What is needed:
Print every line below exactly. Skip the pictures.

[Extracted material Boundary: Start]

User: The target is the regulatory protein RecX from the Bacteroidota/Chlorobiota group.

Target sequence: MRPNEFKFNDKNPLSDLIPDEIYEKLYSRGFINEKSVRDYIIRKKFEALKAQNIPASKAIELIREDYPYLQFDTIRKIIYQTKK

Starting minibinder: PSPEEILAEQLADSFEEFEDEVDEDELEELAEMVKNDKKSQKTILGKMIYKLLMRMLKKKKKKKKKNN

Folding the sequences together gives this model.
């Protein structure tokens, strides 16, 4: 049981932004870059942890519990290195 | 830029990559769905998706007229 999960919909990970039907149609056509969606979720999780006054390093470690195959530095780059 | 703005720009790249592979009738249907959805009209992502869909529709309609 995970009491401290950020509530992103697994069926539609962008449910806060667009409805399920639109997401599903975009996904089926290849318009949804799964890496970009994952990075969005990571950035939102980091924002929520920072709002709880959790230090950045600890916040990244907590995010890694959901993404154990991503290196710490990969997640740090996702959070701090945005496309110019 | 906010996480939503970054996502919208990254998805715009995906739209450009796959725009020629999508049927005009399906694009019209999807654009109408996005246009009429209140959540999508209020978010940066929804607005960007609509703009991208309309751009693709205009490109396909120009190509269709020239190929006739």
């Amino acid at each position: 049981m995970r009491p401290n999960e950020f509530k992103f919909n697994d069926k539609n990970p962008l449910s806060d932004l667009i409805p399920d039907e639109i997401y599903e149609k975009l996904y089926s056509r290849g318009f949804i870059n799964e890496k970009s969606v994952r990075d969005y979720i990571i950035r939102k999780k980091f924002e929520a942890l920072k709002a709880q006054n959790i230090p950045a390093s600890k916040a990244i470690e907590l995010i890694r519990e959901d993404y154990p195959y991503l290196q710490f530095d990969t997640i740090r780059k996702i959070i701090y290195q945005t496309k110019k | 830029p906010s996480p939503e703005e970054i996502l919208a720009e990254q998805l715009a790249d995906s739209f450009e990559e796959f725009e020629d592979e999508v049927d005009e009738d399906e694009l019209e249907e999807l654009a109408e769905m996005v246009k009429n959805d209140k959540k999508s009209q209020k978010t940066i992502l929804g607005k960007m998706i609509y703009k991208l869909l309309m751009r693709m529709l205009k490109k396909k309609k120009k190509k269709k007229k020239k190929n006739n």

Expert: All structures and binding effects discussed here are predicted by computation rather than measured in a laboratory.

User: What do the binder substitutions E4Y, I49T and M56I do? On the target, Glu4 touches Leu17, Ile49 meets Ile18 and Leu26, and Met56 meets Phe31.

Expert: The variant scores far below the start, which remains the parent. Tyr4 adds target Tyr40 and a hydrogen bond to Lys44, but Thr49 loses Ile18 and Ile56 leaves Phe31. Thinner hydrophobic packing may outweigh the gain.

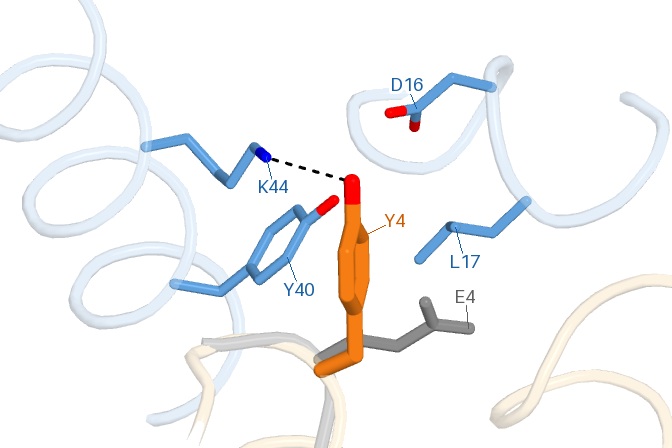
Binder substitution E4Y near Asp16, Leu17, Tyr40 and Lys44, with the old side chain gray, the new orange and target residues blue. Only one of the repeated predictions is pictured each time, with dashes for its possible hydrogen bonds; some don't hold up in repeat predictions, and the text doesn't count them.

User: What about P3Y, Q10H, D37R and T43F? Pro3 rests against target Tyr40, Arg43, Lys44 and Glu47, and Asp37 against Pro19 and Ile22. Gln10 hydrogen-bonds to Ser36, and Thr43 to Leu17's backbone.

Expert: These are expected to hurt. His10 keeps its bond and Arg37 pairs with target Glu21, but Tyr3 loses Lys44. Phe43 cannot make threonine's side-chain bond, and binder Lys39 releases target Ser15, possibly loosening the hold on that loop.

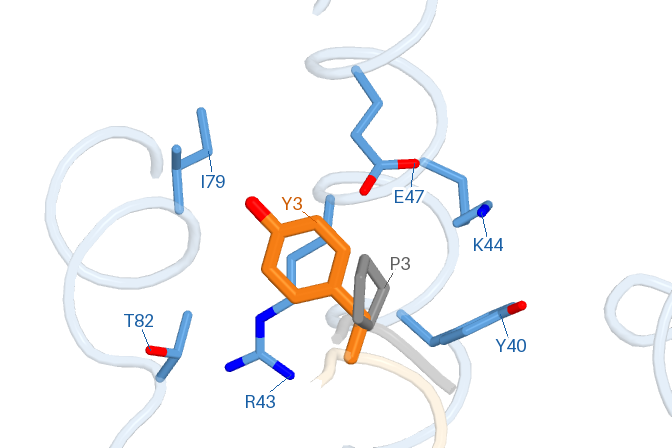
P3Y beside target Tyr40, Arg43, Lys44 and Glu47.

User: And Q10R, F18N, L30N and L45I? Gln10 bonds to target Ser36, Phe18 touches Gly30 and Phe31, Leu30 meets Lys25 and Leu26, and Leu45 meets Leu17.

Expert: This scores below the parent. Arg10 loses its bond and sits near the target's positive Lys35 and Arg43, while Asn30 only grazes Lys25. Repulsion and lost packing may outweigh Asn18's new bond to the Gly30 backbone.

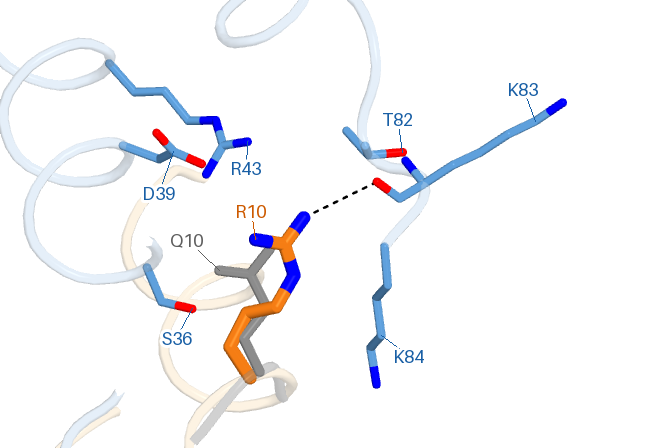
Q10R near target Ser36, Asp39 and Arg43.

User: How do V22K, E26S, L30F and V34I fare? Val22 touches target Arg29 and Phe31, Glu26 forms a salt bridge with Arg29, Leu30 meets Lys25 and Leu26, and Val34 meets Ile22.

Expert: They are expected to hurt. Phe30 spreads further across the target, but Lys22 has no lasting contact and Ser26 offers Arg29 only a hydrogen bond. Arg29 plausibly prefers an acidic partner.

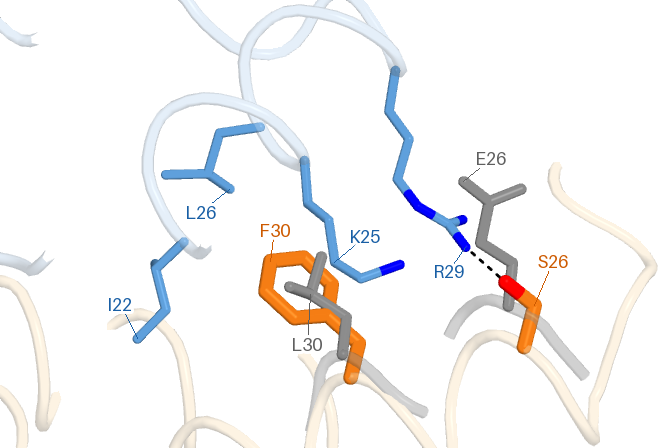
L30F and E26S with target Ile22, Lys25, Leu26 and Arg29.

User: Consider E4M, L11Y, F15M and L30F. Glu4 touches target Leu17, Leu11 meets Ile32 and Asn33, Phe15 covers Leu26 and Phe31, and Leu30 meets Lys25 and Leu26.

[Extracted material Boundary: End]

Solution for this problem:
User: The target is the regulatory protein RecX from the Bacteroidota/Chlorobiota group.

Target sequence: MRPNEFKFNDKNPLSDLIPDEIYEKLYSRGFINEKSVRDYIIRKKFEALKAQNIPASKAIELIREDYPYLQFDTIRKIIYQTKK

Starting minibinder: PSPEEILAEQLADSFEEFEDEVDEDELEELAEMVKNDKKSQKTILGKMIYKLLMRMLKKKKKKKKKNN

Folding the sequences together gives this model.
């Protein structure tokens, strides 16, 4: 049981932004870059942890519990290195 | 830029990559769905998706007229 999960919909990970039907149609056509969606979720999780006054390093470690195959530095780059 | 703005720009790249592979009738249907959805009209992502869909529709309609 995970009491401290950020509530992103697994069926539609962008449910806060667009409805399920639109997401599903975009996904089926290849318009949804799964890496970009994952990075969005990571950035939102980091924002929520920072709002709880959790230090950045600890916040990244907590995010890694959901993404154990991503290196710490990969997640740090996702959070701090945005496309110019 | 906010996480939503970054996502919208990254998805715009995906739209450009796959725009020629999508049927005009399906694009019209999807654009109408996005246009009429209140959540999508209020978010940066929804607005960007609509703009991208309309751009693709205009490109396909120009190509269709020239190929006739």
């Amino acid at each position: 049981m995970r009491p401290n999960e950020f509530k992103f919909n697994d069926k539609n990970p962008l449910s806060d932004l667009i409805p399920d039907e639109i997401y599903e149609k975009l996904y089926s056509r290849g318009f949804i870059n799964e890496k970009s969606v994952r990075d969005y979720i990571i950035r939102k999780k980091f924002e929520a942890l920072k709002a709880q006054n959790i230090p950045a390093s600890k916040a990244i470690e907590l995010i890694r519990e959901d993404y154990p195959y991503l290196q710490f530095d990969t997640i740090r780059k996702i959070i701090y290195q945005t496309k110019k | 830029p906010s996480p939503e703005e970054i996502l919208a720009e990254q998805l715009a790249d995906s739209f450009e990559e796959f725009e020629d592979e999508v049927d005009e009738d399906e694009l019209e249907e999807l654009a109408e769905m996005v246009k009429n959805d209140k959540k999508s009209q209020k978010t940066i992502l929804g607005k960007m998706i609509y703009k991208l869909l309309m751009r693709m529709l205009k490109k396909k309609k120009k190509k269709k007229k020239k190929n006739n």

Expert: All structures and binding effects discussed here are predicted by computation rather than measured in a laboratory.

User: What do the binder substitutions E4Y, I49T and M56I do? On the target, Glu4 touches Leu17, Ile49 meets Ile18 and Leu26, and Met56 meets Phe31.

Expert: The variant scores far below the start, which remains the parent. Tyr4 adds target Tyr40 and a hydrogen bond to Lys44, but Thr49 loses Ile18 and Ile56 leaves Phe31. Thinner hydrophobic packing may outweigh the gain.

Binder substitution E4Y near Asp16, Leu17, Tyr40 and Lys44, with the old side chain gray, the new orange and target residues blue. Only one of the repeated predictions is pictured each time, with dashes for its possible hydrogen bonds; some don't hold up in repeat predictions, and the text doesn't count them.

User: What about P3Y, Q10H, D37R and T43F? Pro3 rests against target Tyr40, Arg43, Lys44 and Glu47, and Asp37 against Pro19 and Ile22. Gln10 hydrogen-bonds to Ser36, and Thr43 to Leu17's backbone.

Expert: These are expected to hurt. His10 keeps its bond and Arg37 pairs with target Glu21, but Tyr3 loses Lys44. Phe43 cannot make threonine's side-chain bond, and binder Lys39 releases target Ser15, possibly loosening the hold on that loop.

P3Y beside target Tyr40, Arg43, Lys44 and Glu47.

User: And Q10R, F18N, L30N and L45I? Gln10 bonds to target Ser36, Phe18 touches Gly30 and Phe31, Leu30 meets Lys25 and Leu26, and Leu45 meets Leu17.

Expert: This scores below the parent. Arg10 loses its bond and sits near the target's positive Lys35 and Arg43, while Asn30 only grazes Lys25. Repulsion and lost packing may outweigh Asn18's new bond to the Gly30 backbone.

Q10R near target Ser36, Asp39 and Arg43.

User: How do V22K, E26S, L30F and V34I fare? Val22 touches target Arg29 and Phe31, Glu26 forms a salt bridge with Arg29, Leu30 meets Lys25 and Leu26, and Val34 meets Ile22.

Expert: They are expected to hurt. Phe30 spreads further across the target, but Lys22 has no lasting contact and Ser26 offers Arg29 only a hydrogen bond. Arg29 plausibly prefers an acidic partner.

L30F and E26S with target Ile22, Lys25, Leu26 and Arg29.

User: Consider E4M, L11Y, F15M and L30F. Glu4 touches target Leu17, Leu11 meets Ile32 and Asn33, Phe15 covers Leu26 and Phe31, and Leu30 meets Lys25 and Leu26.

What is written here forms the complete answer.